Reversible Metal Sulfide Transition in a Two-Step Thermochemical H2S Splitting

Abstract

Two-step thermochemical H2S splitting process is a promising method to recover both H2 and S from a toxic waste H2S gas via low/high metal sulfide conversion. Several studies have examined the potential of the process experimentally. Still, there is a lack of comprehensive research into such as to provide a guideline for selecting the appropriate metal for the process. The most common metals in the periodic Table (28 metals) have been examined to find stable low/high metal sulfide couples. A list consisting of 17 metals that can form thermodynamically stable couples has been shortlisted, in which six metals: K, Zr, Hf, Nb, Fe, and Ni, were found to be promising candidates with a high H2S splitting efficiency, high H2 yield and good reversible transition between low and high sulfides. The transition between sulfide crystals has been experimentally demonstrated with the Ni3S2/Ni3S2+x couple.

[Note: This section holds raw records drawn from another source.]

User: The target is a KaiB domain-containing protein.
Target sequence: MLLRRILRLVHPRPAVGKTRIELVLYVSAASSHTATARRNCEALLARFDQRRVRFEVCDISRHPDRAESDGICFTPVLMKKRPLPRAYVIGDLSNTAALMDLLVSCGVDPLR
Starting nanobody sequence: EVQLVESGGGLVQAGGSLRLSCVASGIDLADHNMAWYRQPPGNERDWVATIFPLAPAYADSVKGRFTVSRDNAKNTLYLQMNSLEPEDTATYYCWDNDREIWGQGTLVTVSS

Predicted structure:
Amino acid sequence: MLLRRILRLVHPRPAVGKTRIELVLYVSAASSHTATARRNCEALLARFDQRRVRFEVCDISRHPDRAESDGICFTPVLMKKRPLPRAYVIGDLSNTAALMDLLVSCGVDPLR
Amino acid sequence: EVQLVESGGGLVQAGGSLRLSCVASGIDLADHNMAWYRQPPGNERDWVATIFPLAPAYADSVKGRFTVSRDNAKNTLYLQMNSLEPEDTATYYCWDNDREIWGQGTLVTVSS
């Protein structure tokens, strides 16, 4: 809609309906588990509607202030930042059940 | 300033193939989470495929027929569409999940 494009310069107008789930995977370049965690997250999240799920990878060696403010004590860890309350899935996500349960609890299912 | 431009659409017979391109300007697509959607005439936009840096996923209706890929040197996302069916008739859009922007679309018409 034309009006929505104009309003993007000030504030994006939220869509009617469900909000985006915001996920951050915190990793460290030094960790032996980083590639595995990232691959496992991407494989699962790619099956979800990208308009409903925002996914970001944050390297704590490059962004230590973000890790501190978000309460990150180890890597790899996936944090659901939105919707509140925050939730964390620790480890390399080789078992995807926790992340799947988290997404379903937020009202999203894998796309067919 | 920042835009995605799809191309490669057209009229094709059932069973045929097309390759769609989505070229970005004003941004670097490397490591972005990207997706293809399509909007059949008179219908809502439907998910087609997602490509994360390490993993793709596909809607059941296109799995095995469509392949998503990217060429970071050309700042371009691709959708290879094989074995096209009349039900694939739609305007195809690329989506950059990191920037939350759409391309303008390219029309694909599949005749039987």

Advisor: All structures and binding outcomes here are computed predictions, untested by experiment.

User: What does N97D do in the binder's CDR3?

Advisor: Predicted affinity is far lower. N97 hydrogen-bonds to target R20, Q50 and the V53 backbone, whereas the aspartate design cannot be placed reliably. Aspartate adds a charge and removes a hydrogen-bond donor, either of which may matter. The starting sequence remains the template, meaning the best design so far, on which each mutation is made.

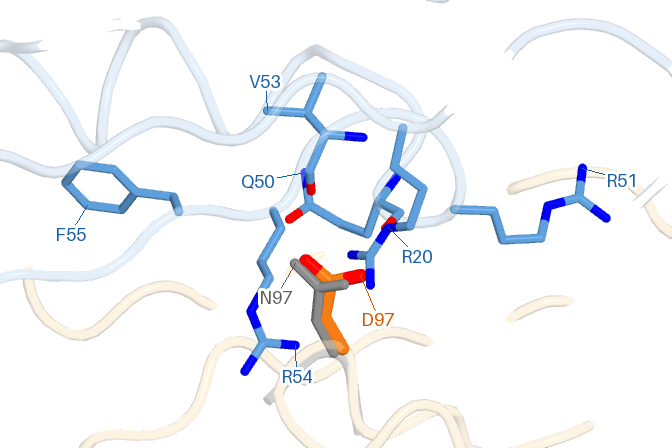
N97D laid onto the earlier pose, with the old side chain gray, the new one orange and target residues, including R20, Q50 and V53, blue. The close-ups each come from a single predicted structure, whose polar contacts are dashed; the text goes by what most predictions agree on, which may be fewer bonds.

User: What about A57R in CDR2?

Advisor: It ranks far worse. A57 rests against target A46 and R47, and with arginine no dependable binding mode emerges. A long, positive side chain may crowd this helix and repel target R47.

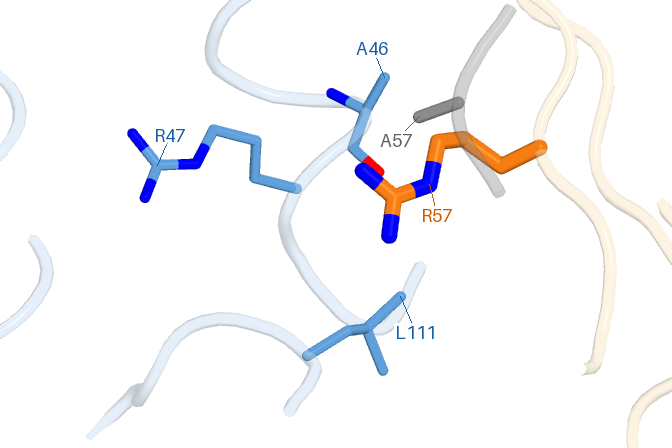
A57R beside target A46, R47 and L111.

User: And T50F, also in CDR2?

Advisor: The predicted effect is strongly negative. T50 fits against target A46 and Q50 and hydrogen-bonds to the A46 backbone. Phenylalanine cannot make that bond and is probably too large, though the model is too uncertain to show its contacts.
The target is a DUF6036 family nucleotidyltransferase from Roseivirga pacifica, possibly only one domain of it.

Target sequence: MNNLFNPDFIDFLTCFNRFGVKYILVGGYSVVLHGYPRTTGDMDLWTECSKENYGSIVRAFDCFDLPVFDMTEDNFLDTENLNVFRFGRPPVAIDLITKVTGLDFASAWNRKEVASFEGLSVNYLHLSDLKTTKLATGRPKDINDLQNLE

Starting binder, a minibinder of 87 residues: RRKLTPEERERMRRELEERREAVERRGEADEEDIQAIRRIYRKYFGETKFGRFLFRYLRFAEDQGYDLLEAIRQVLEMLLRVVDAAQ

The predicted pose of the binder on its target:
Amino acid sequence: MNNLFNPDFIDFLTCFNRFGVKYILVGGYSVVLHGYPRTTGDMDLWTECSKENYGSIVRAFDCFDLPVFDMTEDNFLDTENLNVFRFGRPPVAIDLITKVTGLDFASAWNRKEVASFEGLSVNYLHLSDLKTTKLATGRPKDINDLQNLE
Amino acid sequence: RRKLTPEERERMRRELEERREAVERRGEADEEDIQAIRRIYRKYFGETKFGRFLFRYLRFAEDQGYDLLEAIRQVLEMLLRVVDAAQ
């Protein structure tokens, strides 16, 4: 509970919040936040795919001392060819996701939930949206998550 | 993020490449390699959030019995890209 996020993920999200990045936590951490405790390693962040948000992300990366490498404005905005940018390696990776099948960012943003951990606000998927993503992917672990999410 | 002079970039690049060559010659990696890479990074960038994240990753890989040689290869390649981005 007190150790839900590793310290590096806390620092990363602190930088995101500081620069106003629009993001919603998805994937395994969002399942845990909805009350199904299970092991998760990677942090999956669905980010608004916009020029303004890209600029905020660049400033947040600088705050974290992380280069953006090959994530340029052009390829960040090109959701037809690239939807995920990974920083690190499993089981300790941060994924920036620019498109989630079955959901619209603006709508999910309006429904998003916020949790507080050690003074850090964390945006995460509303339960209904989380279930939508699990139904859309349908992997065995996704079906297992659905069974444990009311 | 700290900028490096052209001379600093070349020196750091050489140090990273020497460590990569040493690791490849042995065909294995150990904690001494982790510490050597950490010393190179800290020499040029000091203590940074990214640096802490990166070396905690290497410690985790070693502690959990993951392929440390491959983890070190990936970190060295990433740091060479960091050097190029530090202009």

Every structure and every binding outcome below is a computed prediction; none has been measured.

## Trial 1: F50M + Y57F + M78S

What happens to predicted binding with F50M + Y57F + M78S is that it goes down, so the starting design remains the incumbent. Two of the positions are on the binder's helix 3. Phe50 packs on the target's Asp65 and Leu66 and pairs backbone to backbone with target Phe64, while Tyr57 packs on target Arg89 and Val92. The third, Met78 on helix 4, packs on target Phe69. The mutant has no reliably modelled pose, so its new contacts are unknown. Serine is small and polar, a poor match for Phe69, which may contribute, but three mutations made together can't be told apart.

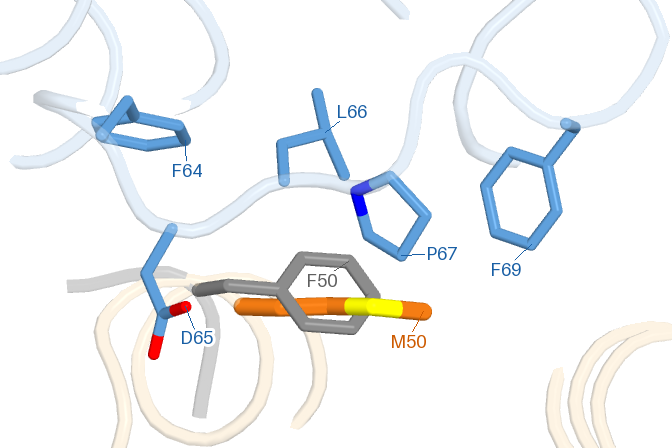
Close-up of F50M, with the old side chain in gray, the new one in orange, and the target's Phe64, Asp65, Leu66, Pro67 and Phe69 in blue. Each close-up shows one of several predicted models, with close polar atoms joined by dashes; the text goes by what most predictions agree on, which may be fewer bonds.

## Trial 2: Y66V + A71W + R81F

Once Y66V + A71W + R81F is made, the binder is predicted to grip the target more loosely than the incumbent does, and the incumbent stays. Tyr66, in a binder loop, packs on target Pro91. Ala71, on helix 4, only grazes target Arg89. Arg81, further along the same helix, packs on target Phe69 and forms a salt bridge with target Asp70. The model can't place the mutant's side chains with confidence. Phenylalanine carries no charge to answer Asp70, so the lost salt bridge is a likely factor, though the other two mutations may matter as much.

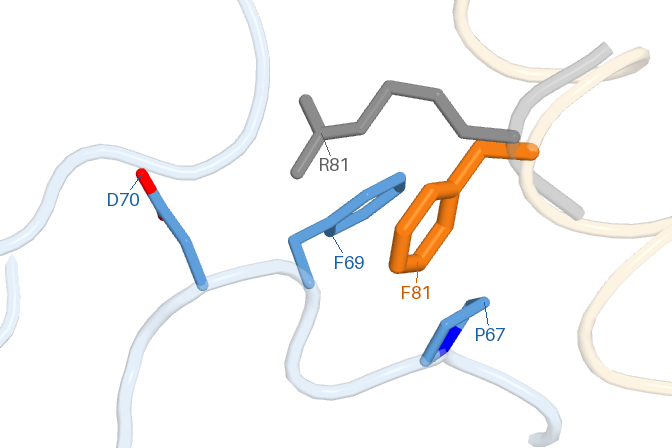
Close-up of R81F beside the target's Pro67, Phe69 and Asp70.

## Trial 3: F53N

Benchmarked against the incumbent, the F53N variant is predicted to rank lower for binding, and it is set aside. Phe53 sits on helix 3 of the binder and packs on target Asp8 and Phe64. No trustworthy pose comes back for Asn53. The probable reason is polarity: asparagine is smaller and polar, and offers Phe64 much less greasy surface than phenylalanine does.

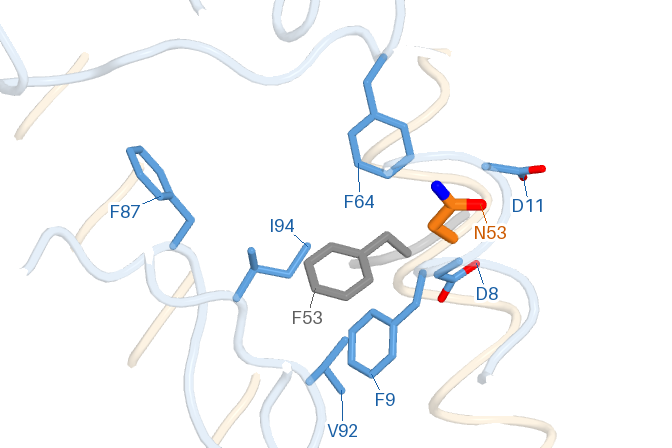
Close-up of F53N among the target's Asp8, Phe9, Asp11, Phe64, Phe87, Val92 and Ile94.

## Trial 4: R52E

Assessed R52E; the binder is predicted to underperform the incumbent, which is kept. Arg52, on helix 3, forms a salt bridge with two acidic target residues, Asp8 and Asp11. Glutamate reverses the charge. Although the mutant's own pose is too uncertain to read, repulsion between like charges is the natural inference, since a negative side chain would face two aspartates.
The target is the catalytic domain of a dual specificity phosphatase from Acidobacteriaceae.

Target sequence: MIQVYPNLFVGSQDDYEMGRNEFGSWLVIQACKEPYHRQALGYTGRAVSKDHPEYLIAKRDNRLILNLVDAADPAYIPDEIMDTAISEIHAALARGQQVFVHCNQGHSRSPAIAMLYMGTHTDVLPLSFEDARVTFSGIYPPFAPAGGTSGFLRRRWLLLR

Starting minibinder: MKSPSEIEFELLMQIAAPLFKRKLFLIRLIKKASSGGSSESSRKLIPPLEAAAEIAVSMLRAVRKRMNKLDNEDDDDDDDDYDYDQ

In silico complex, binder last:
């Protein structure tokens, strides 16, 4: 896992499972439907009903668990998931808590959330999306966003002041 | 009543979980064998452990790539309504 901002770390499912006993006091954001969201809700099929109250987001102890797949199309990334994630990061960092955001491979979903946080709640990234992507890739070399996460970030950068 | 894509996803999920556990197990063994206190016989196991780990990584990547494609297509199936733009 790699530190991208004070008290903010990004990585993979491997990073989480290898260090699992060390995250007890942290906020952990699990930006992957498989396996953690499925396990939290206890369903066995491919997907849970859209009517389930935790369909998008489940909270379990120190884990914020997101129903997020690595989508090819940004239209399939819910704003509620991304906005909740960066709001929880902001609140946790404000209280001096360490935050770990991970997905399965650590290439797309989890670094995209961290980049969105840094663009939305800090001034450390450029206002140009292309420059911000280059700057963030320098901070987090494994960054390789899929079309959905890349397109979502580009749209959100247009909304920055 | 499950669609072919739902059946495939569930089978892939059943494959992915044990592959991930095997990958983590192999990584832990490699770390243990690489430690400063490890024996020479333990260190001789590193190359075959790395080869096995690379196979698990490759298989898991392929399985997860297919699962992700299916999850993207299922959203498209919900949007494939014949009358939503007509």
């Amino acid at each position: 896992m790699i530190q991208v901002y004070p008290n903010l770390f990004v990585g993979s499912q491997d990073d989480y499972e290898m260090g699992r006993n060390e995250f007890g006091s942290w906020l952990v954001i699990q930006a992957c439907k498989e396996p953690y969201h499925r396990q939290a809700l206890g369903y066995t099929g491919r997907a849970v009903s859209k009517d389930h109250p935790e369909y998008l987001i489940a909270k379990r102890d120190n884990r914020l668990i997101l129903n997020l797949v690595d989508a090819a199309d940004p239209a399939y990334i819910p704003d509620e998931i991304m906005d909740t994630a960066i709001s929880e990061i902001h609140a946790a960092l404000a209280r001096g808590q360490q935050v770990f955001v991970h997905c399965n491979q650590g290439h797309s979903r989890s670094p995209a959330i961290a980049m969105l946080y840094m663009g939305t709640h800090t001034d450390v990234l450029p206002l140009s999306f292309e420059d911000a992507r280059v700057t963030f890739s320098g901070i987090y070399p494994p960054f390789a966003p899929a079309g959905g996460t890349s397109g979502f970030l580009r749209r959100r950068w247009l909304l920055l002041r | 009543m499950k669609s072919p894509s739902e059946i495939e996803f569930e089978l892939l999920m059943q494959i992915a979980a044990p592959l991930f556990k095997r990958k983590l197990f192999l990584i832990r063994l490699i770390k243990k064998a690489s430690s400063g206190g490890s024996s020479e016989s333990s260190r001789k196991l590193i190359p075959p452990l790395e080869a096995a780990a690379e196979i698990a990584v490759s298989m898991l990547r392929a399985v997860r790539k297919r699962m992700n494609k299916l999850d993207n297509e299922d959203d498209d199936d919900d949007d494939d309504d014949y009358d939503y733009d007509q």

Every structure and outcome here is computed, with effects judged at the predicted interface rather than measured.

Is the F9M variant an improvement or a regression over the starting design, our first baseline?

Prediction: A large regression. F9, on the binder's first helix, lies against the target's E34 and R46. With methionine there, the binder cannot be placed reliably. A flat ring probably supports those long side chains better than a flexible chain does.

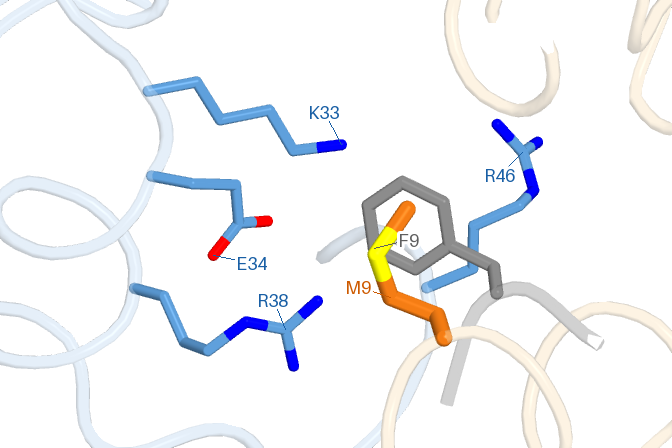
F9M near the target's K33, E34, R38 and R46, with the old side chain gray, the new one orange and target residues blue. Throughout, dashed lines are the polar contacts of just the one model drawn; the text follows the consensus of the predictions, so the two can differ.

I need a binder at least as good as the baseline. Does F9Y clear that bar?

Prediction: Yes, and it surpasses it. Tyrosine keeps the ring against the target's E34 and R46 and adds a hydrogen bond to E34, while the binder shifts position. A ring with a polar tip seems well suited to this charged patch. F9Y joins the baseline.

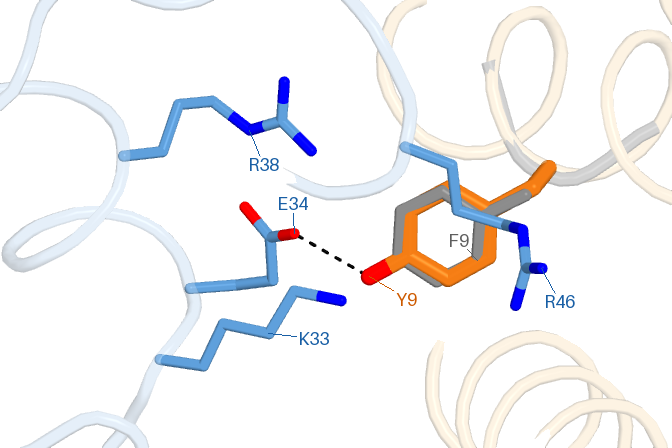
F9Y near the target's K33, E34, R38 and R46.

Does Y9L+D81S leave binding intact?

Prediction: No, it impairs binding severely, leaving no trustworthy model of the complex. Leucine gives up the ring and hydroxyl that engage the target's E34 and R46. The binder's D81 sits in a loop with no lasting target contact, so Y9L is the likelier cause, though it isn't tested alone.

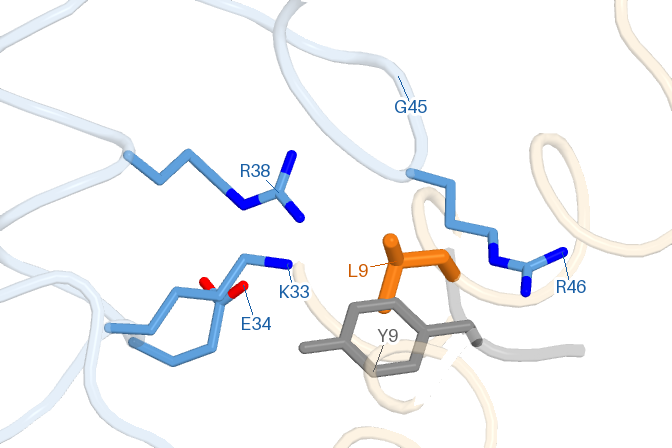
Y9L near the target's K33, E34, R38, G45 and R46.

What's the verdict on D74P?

This couple can decompose up to 90 mg H2S/g-Ni3S2 at 500 °C to produce H2 and high sulfides Ni3S2+x that was successfully regenerated at 700 °C for multiple cycles. The thermodynamic calculations revealed that the sulfides of Zr, Hf, and Nb are favorable for the two-step H2S splitting process, but have not been explored experimentally. The sulfide of Zr was examined in this work, but they got oxidized by residual oxygen in the test gas before the crystalline transition was detected and remained as a challenge in the future works.